- TASK DESCRIPTION: Go through the lines below and repeat each one exactly, skipping pictures.
===== DATA PROVIDED =====
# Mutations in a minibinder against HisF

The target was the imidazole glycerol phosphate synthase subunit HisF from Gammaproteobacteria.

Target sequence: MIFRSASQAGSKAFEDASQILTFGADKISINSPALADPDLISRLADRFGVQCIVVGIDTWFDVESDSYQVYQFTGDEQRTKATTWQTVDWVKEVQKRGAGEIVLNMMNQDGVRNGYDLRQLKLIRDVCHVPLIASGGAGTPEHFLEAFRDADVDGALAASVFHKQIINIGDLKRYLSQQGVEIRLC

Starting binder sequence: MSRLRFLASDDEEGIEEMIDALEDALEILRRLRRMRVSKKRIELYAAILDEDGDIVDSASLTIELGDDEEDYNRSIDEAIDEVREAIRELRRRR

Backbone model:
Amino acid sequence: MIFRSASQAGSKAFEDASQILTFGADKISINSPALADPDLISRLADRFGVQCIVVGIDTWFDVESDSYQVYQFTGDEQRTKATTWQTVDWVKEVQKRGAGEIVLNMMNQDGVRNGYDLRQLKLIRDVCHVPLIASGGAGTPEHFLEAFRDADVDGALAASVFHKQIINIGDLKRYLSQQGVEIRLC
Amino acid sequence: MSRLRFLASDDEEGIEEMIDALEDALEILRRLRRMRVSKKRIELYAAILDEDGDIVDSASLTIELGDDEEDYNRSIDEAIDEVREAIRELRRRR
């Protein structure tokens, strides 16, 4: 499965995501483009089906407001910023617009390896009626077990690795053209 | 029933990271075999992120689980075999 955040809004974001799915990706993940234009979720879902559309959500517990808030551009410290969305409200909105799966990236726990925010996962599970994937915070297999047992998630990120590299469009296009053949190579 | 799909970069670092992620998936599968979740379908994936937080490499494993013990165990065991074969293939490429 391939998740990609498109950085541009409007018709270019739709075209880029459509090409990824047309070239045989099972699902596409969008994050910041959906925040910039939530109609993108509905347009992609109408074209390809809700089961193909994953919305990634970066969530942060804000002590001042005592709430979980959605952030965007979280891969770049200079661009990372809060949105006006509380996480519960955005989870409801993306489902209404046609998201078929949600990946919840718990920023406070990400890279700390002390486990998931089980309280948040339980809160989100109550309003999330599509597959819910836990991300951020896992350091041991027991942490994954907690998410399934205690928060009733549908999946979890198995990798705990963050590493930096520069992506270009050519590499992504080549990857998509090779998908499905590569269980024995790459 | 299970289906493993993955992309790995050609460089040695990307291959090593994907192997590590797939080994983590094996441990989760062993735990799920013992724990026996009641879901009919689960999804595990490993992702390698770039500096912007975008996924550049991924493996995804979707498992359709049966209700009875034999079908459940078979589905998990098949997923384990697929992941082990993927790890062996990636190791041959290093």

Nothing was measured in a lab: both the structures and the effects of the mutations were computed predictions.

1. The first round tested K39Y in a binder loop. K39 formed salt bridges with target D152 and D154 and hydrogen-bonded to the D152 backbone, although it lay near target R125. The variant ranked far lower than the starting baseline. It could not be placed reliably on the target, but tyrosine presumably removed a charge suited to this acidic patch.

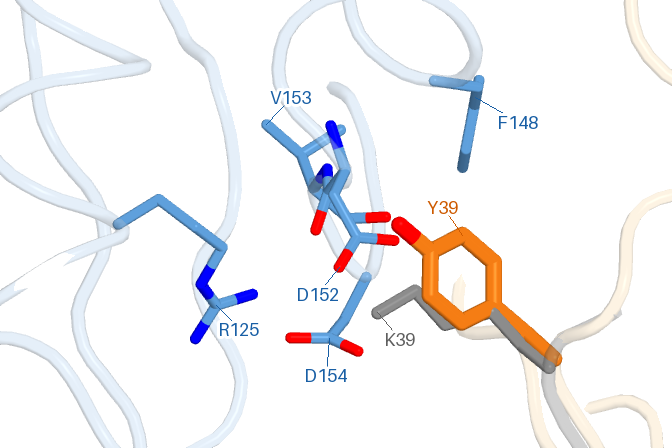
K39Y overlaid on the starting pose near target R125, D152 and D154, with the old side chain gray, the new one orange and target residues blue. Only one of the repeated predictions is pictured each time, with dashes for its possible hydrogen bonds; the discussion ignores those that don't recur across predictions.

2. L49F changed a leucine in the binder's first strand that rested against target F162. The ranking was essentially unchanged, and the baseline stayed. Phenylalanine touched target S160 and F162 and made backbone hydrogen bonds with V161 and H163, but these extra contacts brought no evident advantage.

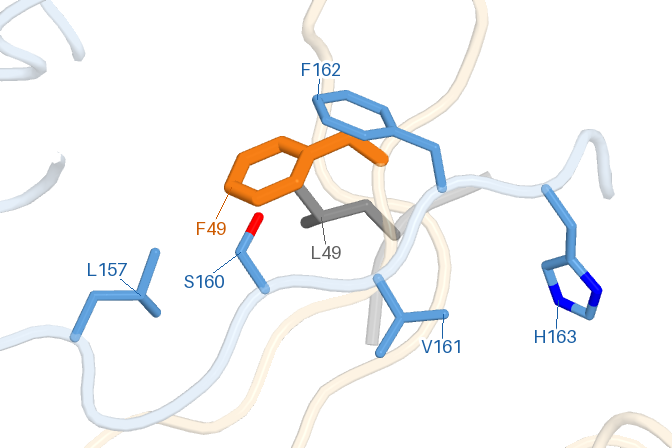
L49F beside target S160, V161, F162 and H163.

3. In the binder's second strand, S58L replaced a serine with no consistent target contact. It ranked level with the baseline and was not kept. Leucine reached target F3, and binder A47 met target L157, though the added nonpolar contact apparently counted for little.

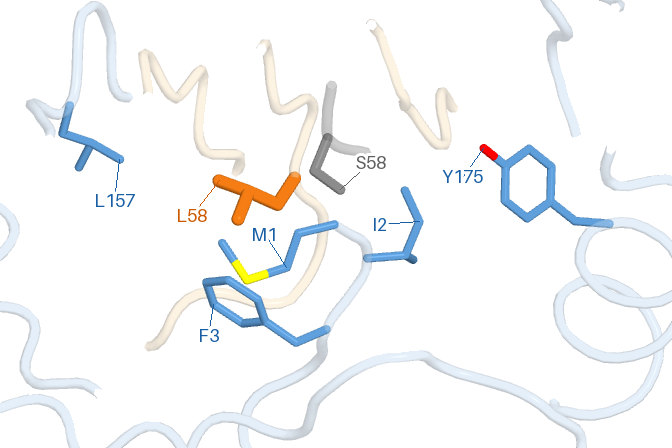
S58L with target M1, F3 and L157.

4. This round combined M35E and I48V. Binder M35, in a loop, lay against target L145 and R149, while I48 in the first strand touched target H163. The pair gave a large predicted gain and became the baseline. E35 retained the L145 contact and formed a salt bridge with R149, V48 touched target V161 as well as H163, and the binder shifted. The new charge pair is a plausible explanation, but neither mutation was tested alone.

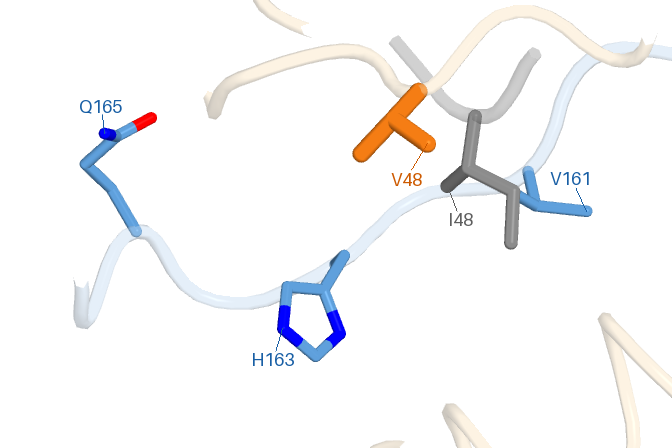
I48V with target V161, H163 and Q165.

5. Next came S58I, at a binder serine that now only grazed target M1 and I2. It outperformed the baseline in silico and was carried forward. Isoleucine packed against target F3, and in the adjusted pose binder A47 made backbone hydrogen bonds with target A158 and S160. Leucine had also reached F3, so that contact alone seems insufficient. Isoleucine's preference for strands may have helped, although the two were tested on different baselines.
=====
- EXERCISE RESULT:
# Mutations in a minibinder against HisF

The target was the imidazole glycerol phosphate synthase subunit HisF from Gammaproteobacteria.

Target sequence: MIFRSASQAGSKAFEDASQILTFGADKISINSPALADPDLISRLADRFGVQCIVVGIDTWFDVESDSYQVYQFTGDEQRTKATTWQTVDWVKEVQKRGAGEIVLNMMNQDGVRNGYDLRQLKLIRDVCHVPLIASGGAGTPEHFLEAFRDADVDGALAASVFHKQIINIGDLKRYLSQQGVEIRLC

Starting binder sequence: MSRLRFLASDDEEGIEEMIDALEDALEILRRLRRMRVSKKRIELYAAILDEDGDIVDSASLTIELGDDEEDYNRSIDEAIDEVREAIRELRRRR

Backbone model:
Amino acid sequence: MIFRSASQAGSKAFEDASQILTFGADKISINSPALADPDLISRLADRFGVQCIVVGIDTWFDVESDSYQVYQFTGDEQRTKATTWQTVDWVKEVQKRGAGEIVLNMMNQDGVRNGYDLRQLKLIRDVCHVPLIASGGAGTPEHFLEAFRDADVDGALAASVFHKQIINIGDLKRYLSQQGVEIRLC
Amino acid sequence: MSRLRFLASDDEEGIEEMIDALEDALEILRRLRRMRVSKKRIELYAAILDEDGDIVDSASLTIELGDDEEDYNRSIDEAIDEVREAIRELRRRR
């Protein structure tokens, strides 16, 4: 499965995501483009089906407001910023617009390896009626077990690795053209 | 029933990271075999992120689980075999 955040809004974001799915990706993940234009979720879902559309959500517990808030551009410290969305409200909105799966990236726990925010996962599970994937915070297999047992998630990120590299469009296009053949190579 | 799909970069670092992620998936599968979740379908994936937080490499494993013990165990065991074969293939490429 391939998740990609498109950085541009409007018709270019739709075209880029459509090409990824047309070239045989099972699902596409969008994050910041959906925040910039939530109609993108509905347009992609109408074209390809809700089961193909994953919305990634970066969530942060804000002590001042005592709430979980959605952030965007979280891969770049200079661009990372809060949105006006509380996480519960955005989870409801993306489902209404046609998201078929949600990946919840718990920023406070990400890279700390002390486990998931089980309280948040339980809160989100109550309003999330599509597959819910836990991300951020896992350091041991027991942490994954907690998410399934205690928060009733549908999946979890198995990798705990963050590493930096520069992506270009050519590499992504080549990857998509090779998908499905590569269980024995790459 | 299970289906493993993955992309790995050609460089040695990307291959090593994907192997590590797939080994983590094996441990989760062993735990799920013992724990026996009641879901009919689960999804595990490993992702390698770039500096912007975008996924550049991924493996995804979707498992359709049966209700009875034999079908459940078979589905998990098949997923384990697929992941082990993927790890062996990636190791041959290093």

Nothing was measured in a lab: both the structures and the effects of the mutations were computed predictions.

1. The first round tested K39Y in a binder loop. K39 formed salt bridges with target D152 and D154 and hydrogen-bonded to the D152 backbone, although it lay near target R125. The variant ranked far lower than the starting baseline. It could not be placed reliably on the target, but tyrosine presumably removed a charge suited to this acidic patch.

K39Y overlaid on the starting pose near target R125, D152 and D154, with the old side chain gray, the new one orange and target residues blue. Only one of the repeated predictions is pictured each time, with dashes for its possible hydrogen bonds; the discussion ignores those that don't recur across predictions.

2. L49F changed a leucine in the binder's first strand that rested against target F162. The ranking was essentially unchanged, and the baseline stayed. Phenylalanine touched target S160 and F162 and made backbone hydrogen bonds with V161 and H163, but these extra contacts brought no evident advantage.

L49F beside target S160, V161, F162 and H163.

3. In the binder's second strand, S58L replaced a serine with no consistent target contact. It ranked level with the baseline and was not kept. Leucine reached target F3, and binder A47 met target L157, though the added nonpolar contact apparently counted for little.

S58L with target M1, F3 and L157.

4. This round combined M35E and I48V. Binder M35, in a loop, lay against target L145 and R149, while I48 in the first strand touched target H163. The pair gave a large predicted gain and became the baseline. E35 retained the L145 contact and formed a salt bridge with R149, V48 touched target V161 as well as H163, and the binder shifted. The new charge pair is a plausible explanation, but neither mutation was tested alone.

I48V with target V161, H163 and Q165.

5. Next came S58I, at a binder serine that now only grazed target M1 and I2. It outperformed the baseline in silico and was carried forward. Isoleucine packed against target F3, and in the adjusted pose binder A47 made backbone hydrogen bonds with target A158 and S160. Leucine had also reached F3, so that contact alone seems insufficient. Isoleucine's preference for strands may have helped, although the two were tested on different baselines.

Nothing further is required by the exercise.